Melt-Dispersion Mechanism for Energetic Reactions of Aluminum Nanoparticles

铝纳米粒子高能反应的熔融分散机制

• 批准号: 0755236
• 负责人: Valery Levitas
• 金额: --
• 依托单位: Texas Tech University
• 依托单位国家: 美国
• 项目类别: Standard Grant
• 财政年份: 2008
• 资助国家: 美国
• 起止时间: 2008-05-01 至 2011-02-28
• 项目状态: 已结题
• 来源: https://www.nsf.gov/awardsearch/showAward?AWD_ID=0755236&HistoricalAwards=false
• 关键词: Melt; Dispersion; Mechanism; Energetic; Reactions

CBET-0755236LevitasAluminum particles are becoming integrated into energetic formulations and considered for overlapping technologies such as materials synthesis and thermites for ordnance applications.

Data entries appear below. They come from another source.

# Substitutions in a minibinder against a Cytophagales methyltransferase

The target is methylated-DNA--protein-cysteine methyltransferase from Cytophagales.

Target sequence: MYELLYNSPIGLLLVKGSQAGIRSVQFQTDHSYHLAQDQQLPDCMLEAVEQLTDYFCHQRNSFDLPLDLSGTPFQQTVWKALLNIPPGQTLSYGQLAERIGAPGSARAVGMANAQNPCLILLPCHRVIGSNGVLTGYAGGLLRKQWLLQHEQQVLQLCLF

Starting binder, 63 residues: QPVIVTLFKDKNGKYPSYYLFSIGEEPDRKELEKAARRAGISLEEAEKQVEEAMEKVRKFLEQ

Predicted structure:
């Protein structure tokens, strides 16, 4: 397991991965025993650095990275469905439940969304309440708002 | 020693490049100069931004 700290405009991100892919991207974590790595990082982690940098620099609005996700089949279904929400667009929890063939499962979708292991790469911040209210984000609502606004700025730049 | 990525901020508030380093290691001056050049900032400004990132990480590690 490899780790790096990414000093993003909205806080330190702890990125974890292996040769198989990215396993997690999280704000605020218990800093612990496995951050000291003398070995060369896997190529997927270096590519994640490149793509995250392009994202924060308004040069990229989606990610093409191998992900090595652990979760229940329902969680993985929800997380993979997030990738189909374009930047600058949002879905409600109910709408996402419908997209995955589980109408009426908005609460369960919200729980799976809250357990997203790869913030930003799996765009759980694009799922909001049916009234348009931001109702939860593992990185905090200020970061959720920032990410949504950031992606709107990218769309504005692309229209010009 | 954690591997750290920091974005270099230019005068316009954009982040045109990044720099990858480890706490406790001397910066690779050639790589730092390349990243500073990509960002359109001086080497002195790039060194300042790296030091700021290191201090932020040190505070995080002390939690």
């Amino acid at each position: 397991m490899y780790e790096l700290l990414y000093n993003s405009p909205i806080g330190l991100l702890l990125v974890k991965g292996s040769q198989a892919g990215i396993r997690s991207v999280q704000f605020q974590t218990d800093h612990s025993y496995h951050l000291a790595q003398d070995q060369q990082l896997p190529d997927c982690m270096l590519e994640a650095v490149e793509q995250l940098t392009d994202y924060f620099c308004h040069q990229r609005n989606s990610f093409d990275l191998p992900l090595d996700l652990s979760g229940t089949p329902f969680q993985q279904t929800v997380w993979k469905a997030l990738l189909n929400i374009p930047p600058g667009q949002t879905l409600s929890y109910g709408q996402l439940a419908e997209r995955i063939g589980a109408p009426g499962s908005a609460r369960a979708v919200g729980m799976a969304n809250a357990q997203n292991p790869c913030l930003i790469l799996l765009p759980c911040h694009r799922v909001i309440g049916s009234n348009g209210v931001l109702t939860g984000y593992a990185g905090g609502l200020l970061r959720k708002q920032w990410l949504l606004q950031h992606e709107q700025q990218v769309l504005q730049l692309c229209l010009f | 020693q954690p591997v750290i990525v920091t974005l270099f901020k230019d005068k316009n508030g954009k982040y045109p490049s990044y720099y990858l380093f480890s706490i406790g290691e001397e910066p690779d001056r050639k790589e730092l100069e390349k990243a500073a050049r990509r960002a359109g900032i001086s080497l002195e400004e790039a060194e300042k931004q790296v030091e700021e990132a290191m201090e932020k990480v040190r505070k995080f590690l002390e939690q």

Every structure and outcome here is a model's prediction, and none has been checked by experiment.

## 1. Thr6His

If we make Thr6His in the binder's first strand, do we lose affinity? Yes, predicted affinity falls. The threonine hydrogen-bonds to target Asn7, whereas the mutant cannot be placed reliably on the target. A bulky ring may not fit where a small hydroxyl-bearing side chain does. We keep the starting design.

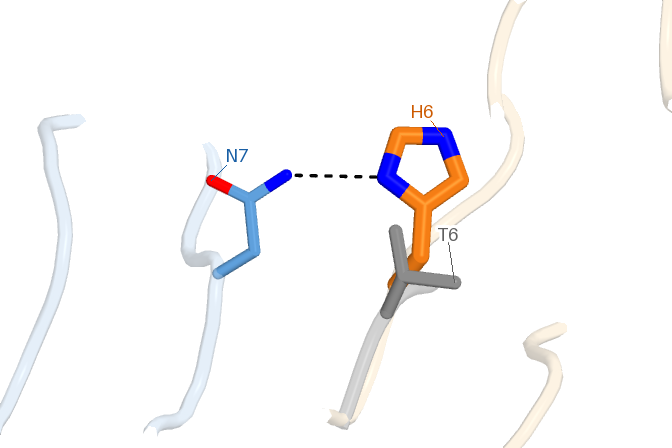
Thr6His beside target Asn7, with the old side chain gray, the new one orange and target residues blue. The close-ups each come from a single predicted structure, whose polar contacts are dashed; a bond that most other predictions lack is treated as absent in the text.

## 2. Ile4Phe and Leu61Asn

Recently, a new mechanochemical mechanism has been introduced that shows potential for understanding extremely fast Al nanoparticle reactions. This theory applies during fast heating of Al nanoparticles, where the volume change due to melting of the Al core encased in an alumina shell induces extreme pressures of 1-2 GPa, resulting in a spallation of the oxide shell. The unbalanced pressure between the Al core and exposed surface creates an unloading wave with high tensile pressures, resulting in dispersion of small liquid Al clusters that fly at high velocity. Thus, nanoparticle reactions are not limited by diffusion. The proposed melt-dispersion mechanism is the only existing explanation that resolves a number of basic puzzles in nano-Al combustion. The goal of this project is to define the main conditions and controlling physical parameters for operation of the melt-dispersion mechanism for reactions of Al nanoparticles; to extend this mechanism for micron-scale particles; and to utilize obtained fundamental knowledge for the improvement of Al-based formulations. The following tasks will be considered: (a) develop comprehensive theories for physical processes participating in the melt-dispersion mechanism, (b) synthesize Al particles based on theoretical predictions and new particle design concepts, (c) study implications of the melt-dispersion mechanism experimentally, (d) expand the melt-dispersion mechanism to micron-scale particles, and (e) predict and experimentally confirm methods that will improve the reactivity of Al particles in various formulations. Beyond the potential for technological impact, a mentoring program will be developed where undergrads work with grad students in a research environment. In addition, nanoparticle combustion will be integrated into the combustion curriculum and a continuing-education program in energetic materials. The investigators also plan to organize special symposia devoted to "mechanochemical" processes at various international conferences.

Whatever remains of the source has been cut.